Work instruction:
Return every line of the data that contains the string "associated".

Source data:
+-------+

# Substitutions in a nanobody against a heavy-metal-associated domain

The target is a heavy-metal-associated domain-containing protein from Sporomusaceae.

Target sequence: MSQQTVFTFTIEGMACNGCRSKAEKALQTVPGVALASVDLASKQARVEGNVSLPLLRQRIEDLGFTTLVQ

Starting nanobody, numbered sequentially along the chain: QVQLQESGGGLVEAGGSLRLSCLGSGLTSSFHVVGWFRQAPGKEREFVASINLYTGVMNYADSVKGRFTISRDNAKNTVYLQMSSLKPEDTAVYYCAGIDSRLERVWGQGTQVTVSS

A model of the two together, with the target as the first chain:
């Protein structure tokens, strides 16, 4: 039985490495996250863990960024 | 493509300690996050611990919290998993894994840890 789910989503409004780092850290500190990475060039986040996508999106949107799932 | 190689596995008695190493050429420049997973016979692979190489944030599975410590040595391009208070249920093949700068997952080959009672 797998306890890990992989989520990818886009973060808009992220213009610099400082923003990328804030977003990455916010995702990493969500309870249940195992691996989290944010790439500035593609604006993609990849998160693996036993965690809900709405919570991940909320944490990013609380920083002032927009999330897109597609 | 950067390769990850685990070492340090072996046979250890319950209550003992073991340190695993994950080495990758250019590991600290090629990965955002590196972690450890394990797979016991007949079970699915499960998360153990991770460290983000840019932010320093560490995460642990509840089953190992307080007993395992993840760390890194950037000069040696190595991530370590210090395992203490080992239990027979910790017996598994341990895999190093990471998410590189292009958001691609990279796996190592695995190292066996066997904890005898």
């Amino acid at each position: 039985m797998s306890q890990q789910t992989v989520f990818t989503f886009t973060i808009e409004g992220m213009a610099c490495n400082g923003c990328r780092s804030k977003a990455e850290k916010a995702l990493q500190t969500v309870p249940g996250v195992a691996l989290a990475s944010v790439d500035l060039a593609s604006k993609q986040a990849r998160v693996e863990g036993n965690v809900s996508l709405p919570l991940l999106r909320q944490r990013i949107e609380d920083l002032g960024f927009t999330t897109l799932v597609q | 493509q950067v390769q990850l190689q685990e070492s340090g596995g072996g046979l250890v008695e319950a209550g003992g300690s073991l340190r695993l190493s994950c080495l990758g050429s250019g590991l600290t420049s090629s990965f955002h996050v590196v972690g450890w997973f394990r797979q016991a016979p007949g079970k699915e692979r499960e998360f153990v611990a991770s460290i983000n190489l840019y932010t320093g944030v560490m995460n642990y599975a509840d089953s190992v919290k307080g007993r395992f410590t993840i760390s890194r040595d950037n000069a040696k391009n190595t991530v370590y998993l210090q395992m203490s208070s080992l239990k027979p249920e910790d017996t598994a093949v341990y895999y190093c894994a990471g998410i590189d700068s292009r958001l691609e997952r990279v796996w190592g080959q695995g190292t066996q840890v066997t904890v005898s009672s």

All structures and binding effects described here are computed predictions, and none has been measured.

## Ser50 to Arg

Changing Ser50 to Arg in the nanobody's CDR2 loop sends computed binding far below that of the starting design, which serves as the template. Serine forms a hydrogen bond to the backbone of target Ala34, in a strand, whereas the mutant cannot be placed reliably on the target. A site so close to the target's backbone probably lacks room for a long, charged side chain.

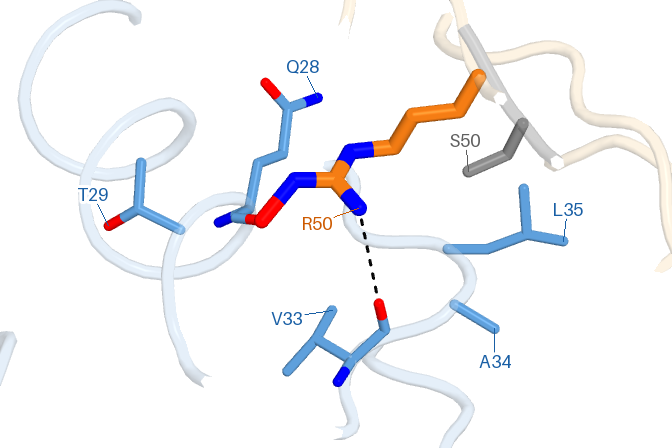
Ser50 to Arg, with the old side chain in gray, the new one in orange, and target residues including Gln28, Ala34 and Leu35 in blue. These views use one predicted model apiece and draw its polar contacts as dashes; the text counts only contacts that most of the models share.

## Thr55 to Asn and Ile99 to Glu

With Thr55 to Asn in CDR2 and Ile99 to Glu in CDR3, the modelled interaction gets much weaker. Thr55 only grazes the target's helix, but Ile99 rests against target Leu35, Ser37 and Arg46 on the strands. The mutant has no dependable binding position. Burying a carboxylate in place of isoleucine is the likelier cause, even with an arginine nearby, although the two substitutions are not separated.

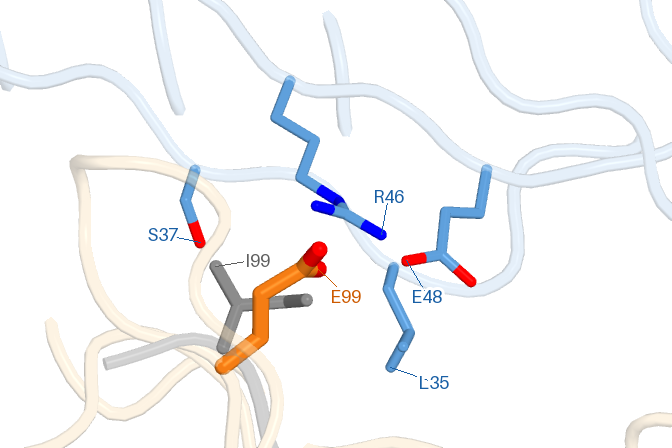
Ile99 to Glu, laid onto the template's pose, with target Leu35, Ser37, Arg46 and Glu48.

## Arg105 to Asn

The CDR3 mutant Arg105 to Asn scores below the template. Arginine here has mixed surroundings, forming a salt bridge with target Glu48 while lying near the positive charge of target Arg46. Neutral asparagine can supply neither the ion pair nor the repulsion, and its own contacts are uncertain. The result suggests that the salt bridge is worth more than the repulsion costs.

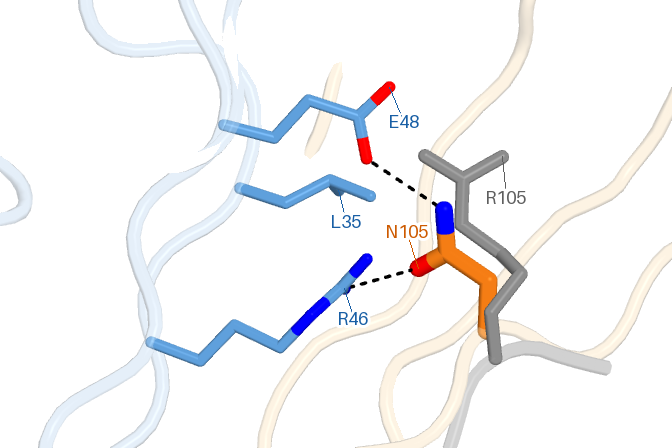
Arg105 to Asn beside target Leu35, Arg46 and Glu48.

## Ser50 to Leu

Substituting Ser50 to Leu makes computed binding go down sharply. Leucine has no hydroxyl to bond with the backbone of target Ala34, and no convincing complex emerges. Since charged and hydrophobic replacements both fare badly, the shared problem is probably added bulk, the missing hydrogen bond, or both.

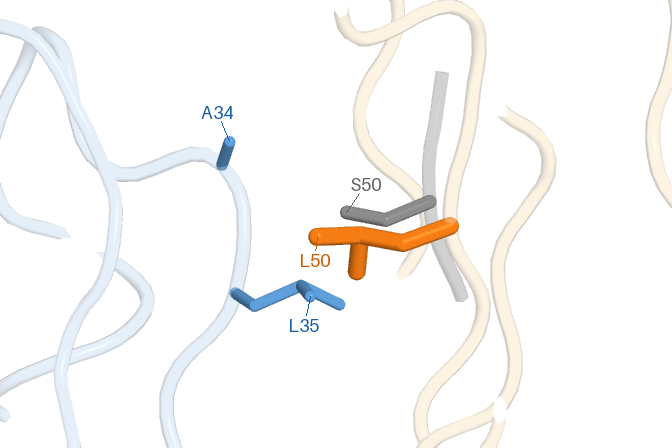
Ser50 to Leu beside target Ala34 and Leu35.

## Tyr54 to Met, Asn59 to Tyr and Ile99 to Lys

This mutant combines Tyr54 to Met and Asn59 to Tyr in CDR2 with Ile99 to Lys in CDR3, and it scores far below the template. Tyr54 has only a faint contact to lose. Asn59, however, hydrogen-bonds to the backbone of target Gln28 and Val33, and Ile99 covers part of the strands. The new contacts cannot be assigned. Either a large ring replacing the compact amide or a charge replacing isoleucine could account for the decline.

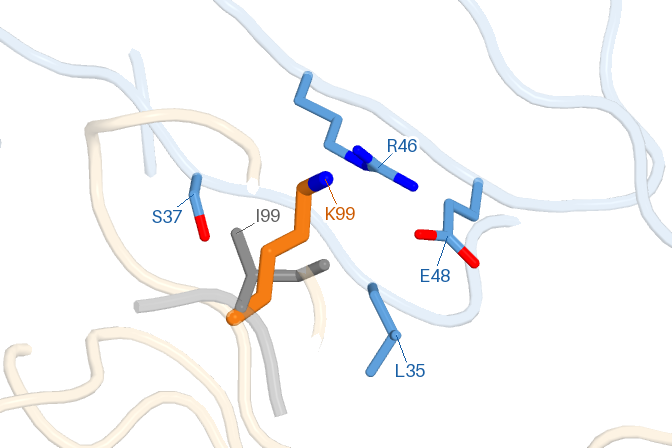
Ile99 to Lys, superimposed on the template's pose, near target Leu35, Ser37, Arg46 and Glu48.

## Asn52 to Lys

+-------+

Response to the task:
# Substitutions in a nanobody against a heavy-metal-associated domain
The target is a heavy-metal-associated domain-containing protein from Sporomusaceae.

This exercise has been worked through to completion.